- **DATASET ENTRIES**
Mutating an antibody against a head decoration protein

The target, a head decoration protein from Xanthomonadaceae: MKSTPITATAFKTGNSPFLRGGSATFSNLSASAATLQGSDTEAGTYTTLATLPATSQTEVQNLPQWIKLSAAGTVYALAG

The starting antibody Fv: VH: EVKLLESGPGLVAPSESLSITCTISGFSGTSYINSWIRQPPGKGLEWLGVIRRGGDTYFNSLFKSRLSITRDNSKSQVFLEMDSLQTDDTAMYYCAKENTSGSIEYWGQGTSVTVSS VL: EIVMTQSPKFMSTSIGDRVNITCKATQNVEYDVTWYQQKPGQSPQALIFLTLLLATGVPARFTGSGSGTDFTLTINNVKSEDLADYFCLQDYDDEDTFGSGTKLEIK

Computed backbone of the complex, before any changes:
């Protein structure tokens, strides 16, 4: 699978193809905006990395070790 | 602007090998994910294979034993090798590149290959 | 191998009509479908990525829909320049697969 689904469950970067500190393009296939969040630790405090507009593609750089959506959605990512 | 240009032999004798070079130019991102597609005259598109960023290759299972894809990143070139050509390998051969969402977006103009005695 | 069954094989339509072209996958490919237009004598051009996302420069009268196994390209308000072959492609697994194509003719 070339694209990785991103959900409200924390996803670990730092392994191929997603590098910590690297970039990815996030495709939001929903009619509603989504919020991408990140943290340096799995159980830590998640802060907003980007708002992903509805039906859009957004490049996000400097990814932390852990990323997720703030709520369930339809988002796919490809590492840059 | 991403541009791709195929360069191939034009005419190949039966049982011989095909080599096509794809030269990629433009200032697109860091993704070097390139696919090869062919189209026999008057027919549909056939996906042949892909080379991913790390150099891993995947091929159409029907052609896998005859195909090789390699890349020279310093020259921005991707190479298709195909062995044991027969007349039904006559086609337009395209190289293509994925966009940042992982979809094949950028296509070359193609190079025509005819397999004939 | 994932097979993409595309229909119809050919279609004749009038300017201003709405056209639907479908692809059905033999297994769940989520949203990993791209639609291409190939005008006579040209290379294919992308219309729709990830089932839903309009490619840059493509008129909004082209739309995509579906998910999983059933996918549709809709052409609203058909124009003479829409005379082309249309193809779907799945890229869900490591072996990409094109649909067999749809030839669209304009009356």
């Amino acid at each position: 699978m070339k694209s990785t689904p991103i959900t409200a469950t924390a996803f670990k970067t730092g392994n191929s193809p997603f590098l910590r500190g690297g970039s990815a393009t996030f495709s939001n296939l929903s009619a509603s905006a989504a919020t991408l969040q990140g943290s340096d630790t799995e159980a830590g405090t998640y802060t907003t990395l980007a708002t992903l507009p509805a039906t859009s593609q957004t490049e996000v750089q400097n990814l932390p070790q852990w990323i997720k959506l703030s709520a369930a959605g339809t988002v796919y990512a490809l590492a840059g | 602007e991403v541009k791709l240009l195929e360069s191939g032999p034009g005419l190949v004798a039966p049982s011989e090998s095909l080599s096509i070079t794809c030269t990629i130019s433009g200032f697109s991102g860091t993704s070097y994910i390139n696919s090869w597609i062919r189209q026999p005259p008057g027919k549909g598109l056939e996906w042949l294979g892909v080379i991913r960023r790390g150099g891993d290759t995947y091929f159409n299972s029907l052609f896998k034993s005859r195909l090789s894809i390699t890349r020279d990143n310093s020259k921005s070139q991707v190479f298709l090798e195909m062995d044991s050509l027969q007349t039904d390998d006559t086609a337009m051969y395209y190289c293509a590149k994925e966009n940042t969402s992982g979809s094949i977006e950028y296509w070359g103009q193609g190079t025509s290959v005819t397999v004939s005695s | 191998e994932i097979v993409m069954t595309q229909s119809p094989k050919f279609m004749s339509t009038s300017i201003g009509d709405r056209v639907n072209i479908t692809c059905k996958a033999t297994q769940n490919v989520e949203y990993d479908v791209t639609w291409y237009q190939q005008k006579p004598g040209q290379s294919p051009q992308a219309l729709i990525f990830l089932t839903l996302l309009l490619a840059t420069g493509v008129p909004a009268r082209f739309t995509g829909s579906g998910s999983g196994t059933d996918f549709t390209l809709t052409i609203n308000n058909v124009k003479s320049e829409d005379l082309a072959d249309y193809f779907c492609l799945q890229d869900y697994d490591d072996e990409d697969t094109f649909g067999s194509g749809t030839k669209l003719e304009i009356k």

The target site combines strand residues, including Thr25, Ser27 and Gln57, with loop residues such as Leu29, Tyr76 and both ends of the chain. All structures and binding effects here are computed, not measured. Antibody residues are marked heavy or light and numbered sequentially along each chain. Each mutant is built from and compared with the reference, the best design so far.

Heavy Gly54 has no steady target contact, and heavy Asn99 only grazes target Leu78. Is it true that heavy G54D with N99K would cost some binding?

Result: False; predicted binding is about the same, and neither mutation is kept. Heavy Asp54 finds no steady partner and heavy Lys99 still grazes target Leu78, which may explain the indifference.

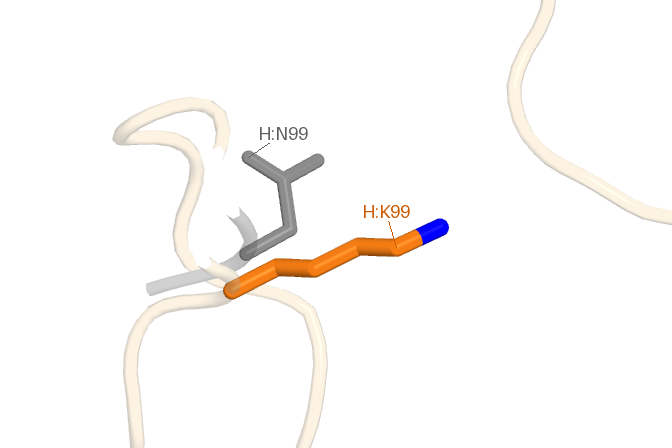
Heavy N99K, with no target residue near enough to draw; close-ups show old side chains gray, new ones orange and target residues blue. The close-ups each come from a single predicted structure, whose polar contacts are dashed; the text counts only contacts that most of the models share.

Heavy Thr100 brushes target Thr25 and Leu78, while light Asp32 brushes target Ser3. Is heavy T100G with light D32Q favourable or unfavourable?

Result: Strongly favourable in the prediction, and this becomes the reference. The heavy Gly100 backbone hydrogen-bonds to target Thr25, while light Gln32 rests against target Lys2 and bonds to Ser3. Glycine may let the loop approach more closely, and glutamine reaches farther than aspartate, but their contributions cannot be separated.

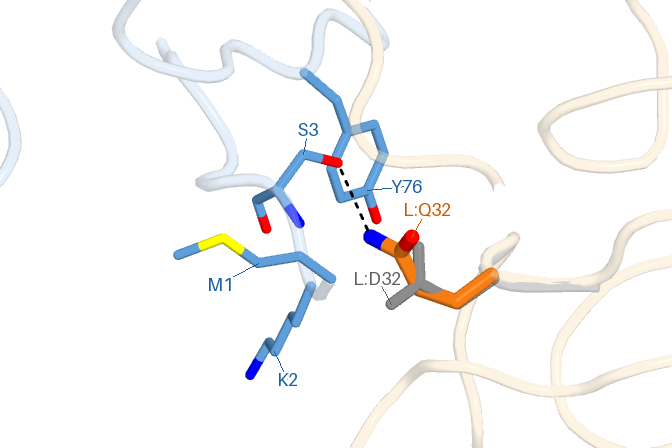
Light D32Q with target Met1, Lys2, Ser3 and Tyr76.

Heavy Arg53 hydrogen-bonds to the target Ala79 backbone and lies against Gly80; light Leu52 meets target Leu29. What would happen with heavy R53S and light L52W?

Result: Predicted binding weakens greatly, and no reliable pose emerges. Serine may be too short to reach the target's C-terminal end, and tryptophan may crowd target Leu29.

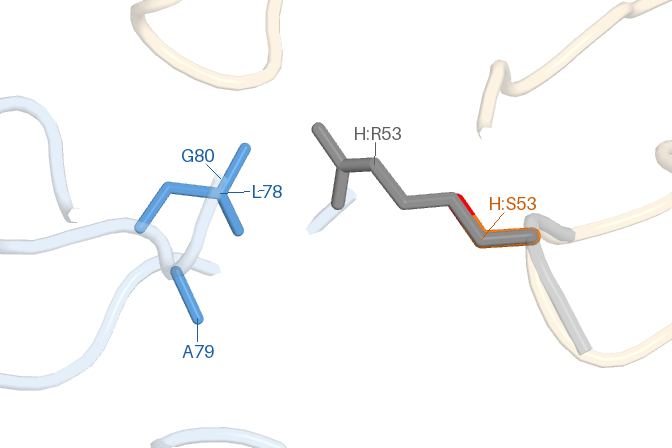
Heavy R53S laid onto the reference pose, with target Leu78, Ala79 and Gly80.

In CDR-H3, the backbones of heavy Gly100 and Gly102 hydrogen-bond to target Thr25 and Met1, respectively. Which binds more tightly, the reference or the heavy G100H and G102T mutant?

- **WHAT TO DO**
Find the word "favourable" in the records and pull out each line that has it.

- **TASK RESPONSE**
Heavy Thr100 brushes target Thr25 and Leu78, while light Asp32 brushes target Ser3. Is heavy T100G with light D32Q favourable or unfavourable?
Result: Strongly favourable in the prediction, and this becomes the reference. The heavy Gly100 backbone hydrogen-bonds to target Thr25, while light Gln32 rests against target Lys2 and bonds to Ser3. Glycine may let the loop approach more closely, and glutamine reaches farther than aspartate, but their contributions cannot be separated.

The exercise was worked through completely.